--- Material provided Enclosed Below ---

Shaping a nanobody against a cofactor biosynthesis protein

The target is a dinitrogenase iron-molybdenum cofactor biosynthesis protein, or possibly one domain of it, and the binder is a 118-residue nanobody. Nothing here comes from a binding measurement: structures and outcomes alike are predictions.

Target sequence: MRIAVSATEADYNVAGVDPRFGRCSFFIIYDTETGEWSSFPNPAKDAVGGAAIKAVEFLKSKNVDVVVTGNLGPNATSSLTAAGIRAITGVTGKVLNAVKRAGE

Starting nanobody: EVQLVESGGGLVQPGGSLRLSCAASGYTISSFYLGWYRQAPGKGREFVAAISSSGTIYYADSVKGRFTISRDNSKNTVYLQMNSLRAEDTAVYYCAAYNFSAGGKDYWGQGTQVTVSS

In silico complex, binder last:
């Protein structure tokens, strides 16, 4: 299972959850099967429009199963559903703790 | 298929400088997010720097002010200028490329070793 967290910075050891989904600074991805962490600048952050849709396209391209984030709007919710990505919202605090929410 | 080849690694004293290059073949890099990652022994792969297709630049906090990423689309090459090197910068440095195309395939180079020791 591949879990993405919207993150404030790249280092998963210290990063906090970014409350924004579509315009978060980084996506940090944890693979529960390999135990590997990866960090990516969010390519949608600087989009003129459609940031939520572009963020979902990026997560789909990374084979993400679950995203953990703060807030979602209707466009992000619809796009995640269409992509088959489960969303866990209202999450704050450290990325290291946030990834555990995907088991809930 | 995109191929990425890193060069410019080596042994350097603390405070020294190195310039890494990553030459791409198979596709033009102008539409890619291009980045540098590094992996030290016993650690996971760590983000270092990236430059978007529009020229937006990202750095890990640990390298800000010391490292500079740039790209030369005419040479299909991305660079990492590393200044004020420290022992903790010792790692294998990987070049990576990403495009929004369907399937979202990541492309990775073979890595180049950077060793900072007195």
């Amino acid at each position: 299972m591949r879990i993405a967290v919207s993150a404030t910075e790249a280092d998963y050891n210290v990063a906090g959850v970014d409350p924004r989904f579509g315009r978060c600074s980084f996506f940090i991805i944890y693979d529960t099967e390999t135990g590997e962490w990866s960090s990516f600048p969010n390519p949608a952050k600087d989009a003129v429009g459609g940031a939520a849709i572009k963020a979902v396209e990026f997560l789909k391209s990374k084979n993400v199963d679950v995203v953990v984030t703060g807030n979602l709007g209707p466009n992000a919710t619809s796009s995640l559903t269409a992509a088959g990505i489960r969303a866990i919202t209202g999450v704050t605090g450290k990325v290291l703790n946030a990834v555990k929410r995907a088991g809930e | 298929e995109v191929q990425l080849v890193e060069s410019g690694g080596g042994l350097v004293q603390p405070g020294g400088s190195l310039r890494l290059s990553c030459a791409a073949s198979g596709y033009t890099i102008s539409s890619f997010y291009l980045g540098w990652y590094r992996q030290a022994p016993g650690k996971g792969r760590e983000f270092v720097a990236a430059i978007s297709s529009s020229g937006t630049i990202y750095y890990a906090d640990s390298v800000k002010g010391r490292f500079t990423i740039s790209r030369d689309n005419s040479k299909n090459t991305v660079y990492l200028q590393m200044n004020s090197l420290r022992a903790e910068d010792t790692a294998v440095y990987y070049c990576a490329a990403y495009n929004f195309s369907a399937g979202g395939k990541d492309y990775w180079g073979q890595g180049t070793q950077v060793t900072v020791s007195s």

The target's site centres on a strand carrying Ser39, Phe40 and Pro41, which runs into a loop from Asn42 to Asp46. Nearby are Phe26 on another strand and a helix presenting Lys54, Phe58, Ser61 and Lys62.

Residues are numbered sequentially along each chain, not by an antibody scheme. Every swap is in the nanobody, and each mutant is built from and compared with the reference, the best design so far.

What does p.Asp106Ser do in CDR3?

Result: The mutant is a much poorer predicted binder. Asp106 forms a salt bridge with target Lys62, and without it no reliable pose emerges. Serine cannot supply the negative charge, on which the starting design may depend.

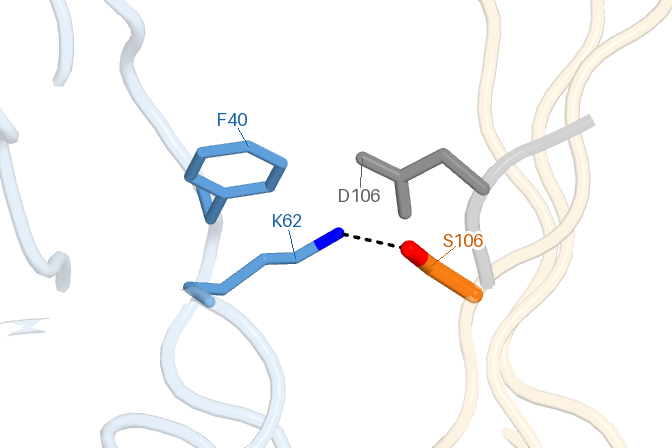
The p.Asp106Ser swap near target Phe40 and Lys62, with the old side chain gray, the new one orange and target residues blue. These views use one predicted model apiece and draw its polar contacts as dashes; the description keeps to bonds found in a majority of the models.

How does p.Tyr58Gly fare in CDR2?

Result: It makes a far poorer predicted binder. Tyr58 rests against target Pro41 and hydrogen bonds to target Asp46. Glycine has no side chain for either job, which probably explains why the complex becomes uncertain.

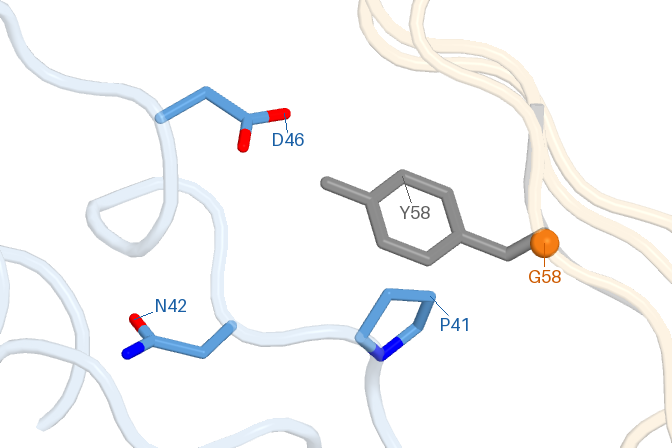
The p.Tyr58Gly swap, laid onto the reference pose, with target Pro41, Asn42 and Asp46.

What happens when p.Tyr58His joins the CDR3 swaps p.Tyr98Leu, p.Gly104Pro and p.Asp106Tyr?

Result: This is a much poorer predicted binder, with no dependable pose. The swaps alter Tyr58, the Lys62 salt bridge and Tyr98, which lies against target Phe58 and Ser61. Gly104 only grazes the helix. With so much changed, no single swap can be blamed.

--- End of Enclosed Material provided ---
--- Material provided Enclosed Below ---

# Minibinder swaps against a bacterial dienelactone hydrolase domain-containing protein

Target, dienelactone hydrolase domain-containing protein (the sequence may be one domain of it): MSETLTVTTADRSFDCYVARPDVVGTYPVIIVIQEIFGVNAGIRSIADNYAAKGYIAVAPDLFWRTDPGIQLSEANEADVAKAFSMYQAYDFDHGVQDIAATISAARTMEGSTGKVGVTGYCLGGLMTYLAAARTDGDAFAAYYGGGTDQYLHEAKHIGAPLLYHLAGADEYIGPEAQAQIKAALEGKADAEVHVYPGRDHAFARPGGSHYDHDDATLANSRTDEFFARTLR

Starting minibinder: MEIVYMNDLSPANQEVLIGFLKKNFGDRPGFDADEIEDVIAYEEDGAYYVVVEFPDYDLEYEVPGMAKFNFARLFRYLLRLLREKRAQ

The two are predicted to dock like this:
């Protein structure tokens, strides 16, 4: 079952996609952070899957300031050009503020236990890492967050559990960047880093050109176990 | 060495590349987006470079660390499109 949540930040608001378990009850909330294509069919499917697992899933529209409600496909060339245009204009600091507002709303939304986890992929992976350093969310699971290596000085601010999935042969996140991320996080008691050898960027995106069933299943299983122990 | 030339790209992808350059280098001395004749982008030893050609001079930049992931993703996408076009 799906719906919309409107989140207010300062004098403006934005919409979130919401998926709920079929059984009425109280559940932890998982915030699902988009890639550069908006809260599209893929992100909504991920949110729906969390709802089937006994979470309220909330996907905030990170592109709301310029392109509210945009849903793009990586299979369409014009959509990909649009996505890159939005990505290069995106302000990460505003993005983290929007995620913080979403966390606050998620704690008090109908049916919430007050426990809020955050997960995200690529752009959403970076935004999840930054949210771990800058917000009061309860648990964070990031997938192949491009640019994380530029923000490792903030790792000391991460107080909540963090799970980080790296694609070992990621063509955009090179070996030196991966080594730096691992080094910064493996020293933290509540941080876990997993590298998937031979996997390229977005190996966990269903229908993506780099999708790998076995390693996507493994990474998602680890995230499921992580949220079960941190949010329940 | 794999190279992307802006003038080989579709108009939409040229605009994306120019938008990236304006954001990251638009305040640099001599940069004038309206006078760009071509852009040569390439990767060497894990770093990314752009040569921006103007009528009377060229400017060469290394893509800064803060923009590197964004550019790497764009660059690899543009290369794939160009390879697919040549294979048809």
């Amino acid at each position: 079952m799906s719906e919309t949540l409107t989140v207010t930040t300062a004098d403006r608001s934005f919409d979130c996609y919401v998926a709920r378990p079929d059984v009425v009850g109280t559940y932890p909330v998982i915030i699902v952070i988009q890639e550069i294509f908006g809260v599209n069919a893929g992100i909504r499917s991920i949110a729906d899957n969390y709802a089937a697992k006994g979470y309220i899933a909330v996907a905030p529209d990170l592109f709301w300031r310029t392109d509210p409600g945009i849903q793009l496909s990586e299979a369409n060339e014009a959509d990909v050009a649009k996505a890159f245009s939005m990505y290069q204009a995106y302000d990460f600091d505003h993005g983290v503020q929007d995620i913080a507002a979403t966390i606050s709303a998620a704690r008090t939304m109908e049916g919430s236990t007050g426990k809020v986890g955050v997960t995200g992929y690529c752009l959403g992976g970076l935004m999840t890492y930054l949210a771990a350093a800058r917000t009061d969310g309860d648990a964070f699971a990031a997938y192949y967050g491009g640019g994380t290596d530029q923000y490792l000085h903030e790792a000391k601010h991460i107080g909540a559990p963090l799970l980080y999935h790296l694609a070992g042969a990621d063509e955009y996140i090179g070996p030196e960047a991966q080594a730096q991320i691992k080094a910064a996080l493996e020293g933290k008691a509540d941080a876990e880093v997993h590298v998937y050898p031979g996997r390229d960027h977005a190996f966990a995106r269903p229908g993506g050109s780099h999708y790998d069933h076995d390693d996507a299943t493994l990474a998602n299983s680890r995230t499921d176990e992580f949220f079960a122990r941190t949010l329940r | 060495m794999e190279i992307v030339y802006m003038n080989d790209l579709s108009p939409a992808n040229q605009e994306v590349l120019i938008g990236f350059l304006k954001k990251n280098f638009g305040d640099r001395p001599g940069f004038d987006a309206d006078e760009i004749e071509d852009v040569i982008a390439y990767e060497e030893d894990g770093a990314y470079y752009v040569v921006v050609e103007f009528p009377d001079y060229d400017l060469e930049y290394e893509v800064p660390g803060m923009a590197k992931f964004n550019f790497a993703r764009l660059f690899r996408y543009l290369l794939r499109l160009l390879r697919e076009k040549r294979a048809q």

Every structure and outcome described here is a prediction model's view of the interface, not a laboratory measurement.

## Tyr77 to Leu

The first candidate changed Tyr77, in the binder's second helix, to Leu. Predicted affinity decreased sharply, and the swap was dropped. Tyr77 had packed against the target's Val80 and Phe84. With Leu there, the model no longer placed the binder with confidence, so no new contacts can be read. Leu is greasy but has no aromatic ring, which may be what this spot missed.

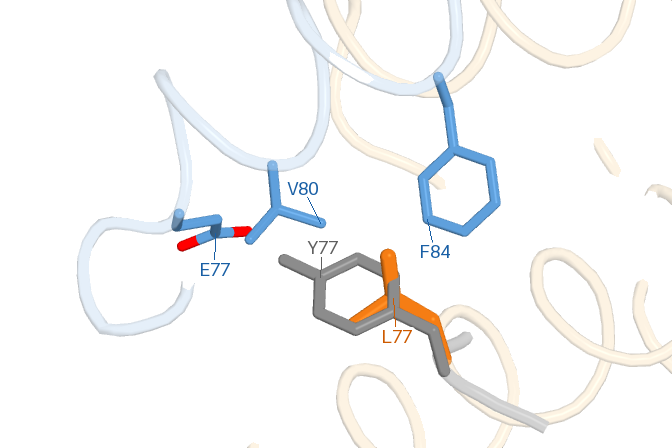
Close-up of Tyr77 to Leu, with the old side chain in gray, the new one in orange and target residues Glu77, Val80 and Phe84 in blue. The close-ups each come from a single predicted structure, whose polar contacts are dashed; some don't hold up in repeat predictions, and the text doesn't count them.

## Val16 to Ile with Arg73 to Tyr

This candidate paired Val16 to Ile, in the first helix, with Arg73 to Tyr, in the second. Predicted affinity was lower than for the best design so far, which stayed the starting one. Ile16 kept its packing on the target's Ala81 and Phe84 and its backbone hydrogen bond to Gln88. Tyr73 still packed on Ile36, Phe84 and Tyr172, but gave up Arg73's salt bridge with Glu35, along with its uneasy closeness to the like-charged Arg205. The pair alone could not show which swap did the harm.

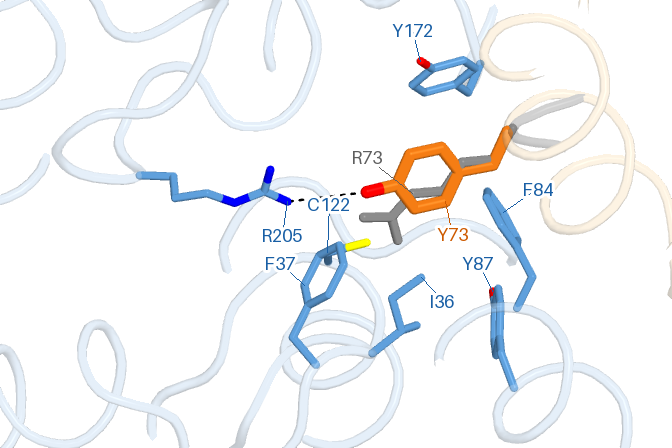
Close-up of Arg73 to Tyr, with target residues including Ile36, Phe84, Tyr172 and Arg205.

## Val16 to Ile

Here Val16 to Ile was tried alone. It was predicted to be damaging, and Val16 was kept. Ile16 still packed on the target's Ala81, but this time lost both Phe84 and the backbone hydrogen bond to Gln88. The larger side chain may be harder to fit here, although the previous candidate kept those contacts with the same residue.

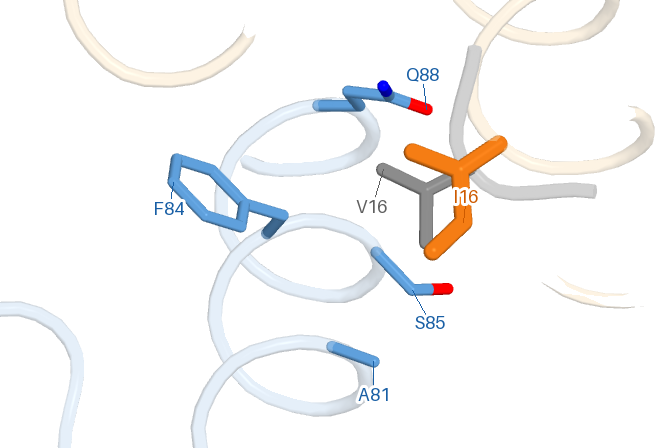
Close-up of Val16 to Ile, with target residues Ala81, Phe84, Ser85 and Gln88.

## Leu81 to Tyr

--- End of Enclosed Material provided ---

= Aim of the exercise =
Repeat word for word the lines above that run from the line containing "The target is" through the line containing "In silico complex, binder", both ends included, and nothing else.

= Answer to this task =
The target is a dinitrogenase iron-molybdenum cofactor biosynthesis protein, or possibly one domain of it, and the binder is a 118-residue nanobody. Nothing here comes from a binding measurement: structures and outcomes alike are predictions.

Target sequence: MRIAVSATEADYNVAGVDPRFGRCSFFIIYDTETGEWSSFPNPAKDAVGGAAIKAVEFLKSKNVDVVVTGNLGPNATSSLTAAGIRAITGVTGKVLNAVKRAGE

Starting nanobody: EVQLVESGGGLVQPGGSLRLSCAASGYTISSFYLGWYRQAPGKGREFVAAISSSGTIYYADSVKGRFTISRDNSKNTVYLQMNSLRAEDTAVYYCAAYNFSAGGKDYWGQGTQVTVSS

In silico complex, binder last:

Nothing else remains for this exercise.